The study found that nearly 11 percent of women experienced sepsis, infection, hemorrhaging, or another serious adverse event within 45 days following mifepristone. The real-world rate of serious adverse events following mifepristone abortions in this study was at least 22 times higher than the summary figure of “less than 0.5 percent” in clinical trials reported on the drug label and submitted to the FDA.
This is not the first time that serious adverse events were discovered only after a drug was approved for use. The discovery of the fatal adverse effects of the medication Vioxx (rofecoxib) — particularly its association heart attacks and strokes — through real-world clinical data highlights the critical role of post-marketing surveillance in identifying safety signals missed in clinical trials. Vioxx had been approved by the FDA in 1999 for pain management and inflammation, but it was withdrawn from the market in 2004 due to serious side-effects missed in the original clinical trials, which enrolled relatively small, controlled populations that were healthier, younger, and had fewer comorbidities than the broader population using Vioxx post-approval. Also, the short duration of the trial precluded the assessment of longer-term adverse effects such as cardiovascular events.

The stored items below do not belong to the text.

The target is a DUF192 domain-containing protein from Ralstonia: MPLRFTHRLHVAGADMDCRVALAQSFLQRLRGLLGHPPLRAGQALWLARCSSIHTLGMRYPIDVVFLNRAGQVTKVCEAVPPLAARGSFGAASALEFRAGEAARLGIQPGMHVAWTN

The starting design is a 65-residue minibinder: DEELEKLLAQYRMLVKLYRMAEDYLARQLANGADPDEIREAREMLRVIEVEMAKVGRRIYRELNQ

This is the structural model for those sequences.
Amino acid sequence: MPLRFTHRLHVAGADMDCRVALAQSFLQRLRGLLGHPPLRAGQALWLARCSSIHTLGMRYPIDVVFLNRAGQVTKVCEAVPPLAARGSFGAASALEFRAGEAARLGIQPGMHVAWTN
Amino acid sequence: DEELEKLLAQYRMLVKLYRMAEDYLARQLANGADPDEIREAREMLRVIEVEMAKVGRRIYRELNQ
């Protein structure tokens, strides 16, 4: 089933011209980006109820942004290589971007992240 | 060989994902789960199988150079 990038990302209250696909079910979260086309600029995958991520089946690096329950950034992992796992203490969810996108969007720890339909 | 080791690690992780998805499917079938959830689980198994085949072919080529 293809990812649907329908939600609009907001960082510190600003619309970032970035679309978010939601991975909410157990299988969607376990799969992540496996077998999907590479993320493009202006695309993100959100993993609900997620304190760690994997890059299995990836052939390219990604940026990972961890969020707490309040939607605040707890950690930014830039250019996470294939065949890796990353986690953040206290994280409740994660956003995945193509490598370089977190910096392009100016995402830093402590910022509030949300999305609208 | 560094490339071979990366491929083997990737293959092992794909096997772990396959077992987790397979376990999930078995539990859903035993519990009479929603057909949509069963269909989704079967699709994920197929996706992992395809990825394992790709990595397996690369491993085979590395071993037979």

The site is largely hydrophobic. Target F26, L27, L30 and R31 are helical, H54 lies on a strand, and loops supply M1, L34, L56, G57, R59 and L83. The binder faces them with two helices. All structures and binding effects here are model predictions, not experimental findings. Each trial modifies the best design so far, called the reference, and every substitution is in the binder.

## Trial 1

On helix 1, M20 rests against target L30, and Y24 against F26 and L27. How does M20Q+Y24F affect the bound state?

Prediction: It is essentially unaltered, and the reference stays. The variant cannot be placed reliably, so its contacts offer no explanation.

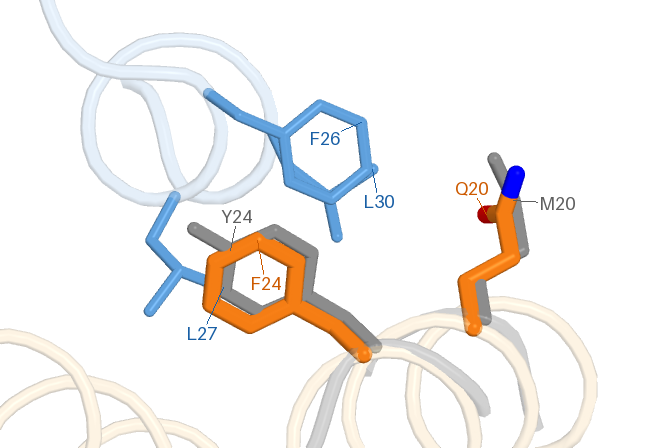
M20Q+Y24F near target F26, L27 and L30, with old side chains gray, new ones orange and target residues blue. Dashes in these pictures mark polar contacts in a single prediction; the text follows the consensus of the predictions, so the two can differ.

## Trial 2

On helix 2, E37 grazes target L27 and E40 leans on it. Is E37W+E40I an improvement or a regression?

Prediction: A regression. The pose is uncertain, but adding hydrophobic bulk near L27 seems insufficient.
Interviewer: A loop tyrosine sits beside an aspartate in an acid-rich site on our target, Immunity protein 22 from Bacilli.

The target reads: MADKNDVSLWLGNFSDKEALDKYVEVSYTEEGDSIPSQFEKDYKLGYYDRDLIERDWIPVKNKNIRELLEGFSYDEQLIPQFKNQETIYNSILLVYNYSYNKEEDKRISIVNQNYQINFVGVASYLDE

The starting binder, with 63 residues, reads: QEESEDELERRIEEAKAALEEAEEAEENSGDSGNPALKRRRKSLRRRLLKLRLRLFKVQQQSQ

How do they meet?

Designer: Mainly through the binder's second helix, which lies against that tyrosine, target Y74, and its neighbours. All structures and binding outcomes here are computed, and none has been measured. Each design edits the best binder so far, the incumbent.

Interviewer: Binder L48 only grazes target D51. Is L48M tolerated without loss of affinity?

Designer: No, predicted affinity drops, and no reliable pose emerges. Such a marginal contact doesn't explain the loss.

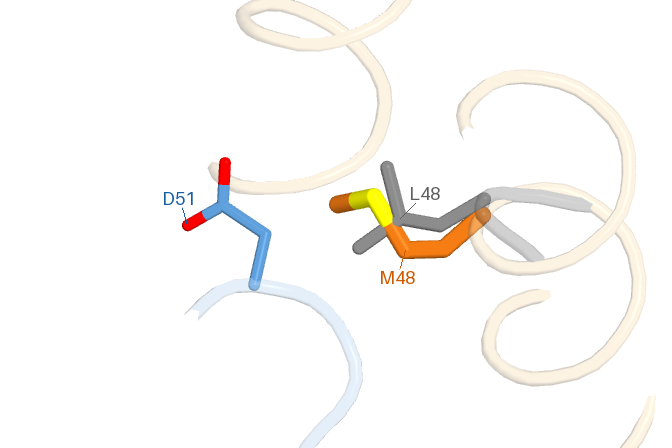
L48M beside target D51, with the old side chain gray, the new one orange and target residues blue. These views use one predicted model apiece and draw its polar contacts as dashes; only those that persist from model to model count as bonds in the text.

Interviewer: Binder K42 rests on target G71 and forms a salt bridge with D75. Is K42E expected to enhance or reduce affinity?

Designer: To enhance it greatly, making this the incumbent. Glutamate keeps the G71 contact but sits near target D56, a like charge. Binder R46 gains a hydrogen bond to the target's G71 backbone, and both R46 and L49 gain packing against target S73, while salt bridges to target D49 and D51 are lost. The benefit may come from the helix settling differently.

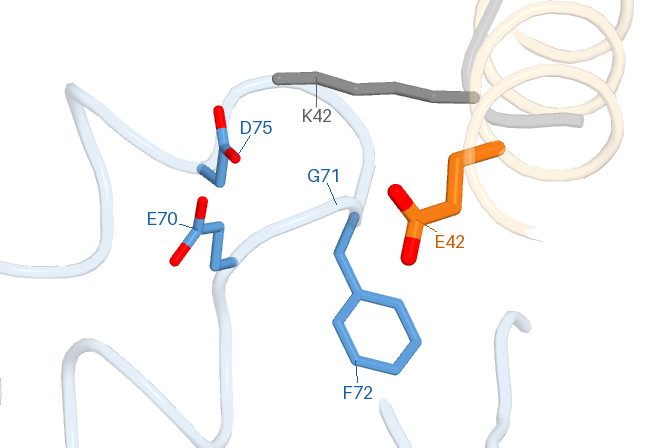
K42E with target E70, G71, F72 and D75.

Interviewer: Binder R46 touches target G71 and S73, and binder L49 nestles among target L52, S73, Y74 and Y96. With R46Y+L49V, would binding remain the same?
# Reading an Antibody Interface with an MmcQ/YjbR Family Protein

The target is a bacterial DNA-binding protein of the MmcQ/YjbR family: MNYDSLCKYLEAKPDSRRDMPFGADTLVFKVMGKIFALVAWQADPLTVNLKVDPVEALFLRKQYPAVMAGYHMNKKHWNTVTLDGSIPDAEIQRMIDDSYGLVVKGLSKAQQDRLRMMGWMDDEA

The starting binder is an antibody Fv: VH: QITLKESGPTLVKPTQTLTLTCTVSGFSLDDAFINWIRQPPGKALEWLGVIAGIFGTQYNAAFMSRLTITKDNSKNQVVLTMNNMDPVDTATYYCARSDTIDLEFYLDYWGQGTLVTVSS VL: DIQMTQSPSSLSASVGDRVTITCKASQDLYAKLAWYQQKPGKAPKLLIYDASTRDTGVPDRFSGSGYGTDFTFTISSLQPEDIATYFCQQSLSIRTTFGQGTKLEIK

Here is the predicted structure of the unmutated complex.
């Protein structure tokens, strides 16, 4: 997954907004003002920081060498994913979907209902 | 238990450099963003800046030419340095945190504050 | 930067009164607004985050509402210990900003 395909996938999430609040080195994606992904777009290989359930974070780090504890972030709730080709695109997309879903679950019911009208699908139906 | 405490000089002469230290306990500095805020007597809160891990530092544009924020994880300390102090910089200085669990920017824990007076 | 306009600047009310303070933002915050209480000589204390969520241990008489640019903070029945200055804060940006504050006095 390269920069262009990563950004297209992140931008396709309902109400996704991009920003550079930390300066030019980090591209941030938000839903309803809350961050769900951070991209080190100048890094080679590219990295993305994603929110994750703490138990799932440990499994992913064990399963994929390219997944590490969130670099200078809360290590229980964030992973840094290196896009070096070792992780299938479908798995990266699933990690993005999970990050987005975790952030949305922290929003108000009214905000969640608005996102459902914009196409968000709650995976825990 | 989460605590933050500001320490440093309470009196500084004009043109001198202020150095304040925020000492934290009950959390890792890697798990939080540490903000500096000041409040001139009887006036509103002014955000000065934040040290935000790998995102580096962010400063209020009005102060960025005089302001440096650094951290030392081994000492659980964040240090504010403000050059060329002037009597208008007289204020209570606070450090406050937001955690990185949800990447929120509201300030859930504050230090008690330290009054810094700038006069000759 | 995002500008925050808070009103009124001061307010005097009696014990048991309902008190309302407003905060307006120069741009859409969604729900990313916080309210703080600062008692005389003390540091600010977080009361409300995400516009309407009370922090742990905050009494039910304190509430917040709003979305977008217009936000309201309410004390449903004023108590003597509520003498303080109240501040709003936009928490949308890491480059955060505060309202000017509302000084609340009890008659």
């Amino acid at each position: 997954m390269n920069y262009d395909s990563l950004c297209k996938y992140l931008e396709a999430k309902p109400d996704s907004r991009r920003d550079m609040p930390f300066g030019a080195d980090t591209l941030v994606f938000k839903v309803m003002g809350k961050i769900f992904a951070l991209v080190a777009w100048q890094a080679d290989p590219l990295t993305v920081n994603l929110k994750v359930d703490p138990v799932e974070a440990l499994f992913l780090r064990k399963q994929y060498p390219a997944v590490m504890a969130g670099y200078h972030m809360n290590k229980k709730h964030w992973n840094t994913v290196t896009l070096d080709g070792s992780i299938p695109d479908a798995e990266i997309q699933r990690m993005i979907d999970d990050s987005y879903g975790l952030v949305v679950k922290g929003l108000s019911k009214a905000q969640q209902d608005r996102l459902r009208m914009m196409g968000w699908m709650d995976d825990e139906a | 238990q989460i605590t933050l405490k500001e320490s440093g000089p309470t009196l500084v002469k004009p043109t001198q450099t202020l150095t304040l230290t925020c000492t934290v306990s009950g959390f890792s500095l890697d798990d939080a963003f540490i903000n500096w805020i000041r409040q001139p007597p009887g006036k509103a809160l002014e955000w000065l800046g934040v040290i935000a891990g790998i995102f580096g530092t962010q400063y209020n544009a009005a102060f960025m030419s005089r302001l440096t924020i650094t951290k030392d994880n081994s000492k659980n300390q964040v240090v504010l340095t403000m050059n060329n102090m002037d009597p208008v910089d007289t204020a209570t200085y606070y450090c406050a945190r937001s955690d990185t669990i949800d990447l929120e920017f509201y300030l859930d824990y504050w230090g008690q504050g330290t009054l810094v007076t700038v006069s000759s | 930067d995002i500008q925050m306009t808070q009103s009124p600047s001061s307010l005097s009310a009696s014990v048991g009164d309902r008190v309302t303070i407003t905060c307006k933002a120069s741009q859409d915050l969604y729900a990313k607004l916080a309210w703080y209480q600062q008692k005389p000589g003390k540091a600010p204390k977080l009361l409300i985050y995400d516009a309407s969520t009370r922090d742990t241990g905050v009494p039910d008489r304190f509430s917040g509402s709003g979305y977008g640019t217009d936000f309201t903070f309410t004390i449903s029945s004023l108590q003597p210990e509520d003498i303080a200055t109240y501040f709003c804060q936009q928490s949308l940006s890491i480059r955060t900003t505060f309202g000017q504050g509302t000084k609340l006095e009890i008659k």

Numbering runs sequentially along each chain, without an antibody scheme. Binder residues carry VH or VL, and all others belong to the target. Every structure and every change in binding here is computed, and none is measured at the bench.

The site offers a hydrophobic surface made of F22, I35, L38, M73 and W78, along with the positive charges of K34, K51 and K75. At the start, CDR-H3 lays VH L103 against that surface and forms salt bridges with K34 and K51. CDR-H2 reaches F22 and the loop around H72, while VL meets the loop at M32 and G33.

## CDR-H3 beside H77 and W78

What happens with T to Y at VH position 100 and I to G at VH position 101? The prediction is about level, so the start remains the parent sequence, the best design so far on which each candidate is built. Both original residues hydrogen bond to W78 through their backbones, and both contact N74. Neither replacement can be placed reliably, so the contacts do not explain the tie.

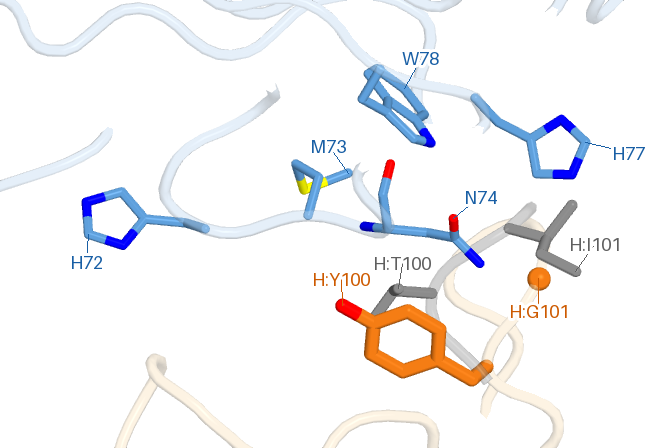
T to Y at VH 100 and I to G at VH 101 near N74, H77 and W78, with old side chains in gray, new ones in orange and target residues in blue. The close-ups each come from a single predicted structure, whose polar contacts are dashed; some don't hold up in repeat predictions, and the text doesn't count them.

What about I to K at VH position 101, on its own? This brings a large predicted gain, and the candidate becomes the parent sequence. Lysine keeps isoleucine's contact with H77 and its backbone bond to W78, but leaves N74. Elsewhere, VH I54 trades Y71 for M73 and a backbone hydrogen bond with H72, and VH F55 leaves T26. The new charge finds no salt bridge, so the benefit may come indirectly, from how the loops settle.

It was precisely studies that used electronic health records (for example, from Kaiser Permanente and Medicare) and pharmacovigilance systems like the FDA’s Adverse Event Reporting System that allowed researchers to analyze outcomes in millions of patients taking Vioxx. Without these studies, and the consequent removal of Vioxx from the market, many thousands more people would have died unnecessarily from heart attacks and strokes.
Similarly, real-world clinical data informed the FDA’s decision to add a black box warning on suicidality to SSRI antidepressants for adolescents and young adults.
Physicians practice medicine in the complex and messy real world, not under the artificially pure conditions of a controlled clinical trial. While the initial studies submitted for FDA approval have their merits, they also have built-in limitations. These should be complemented—and where necessary, corrected—by real world clinical data. To fulfill its mandate, the FDA cannot ignore the importance of ongoing safety and efficacy testing once a drug goes to market, even after its initial work of drug approval is finished. Lives depend on this work of ongoing vigilance.
Aaron Kheriaty, MD, is a fellow and director of the Bioethics and American Democracy Program at the Ethics and Public Policy Center.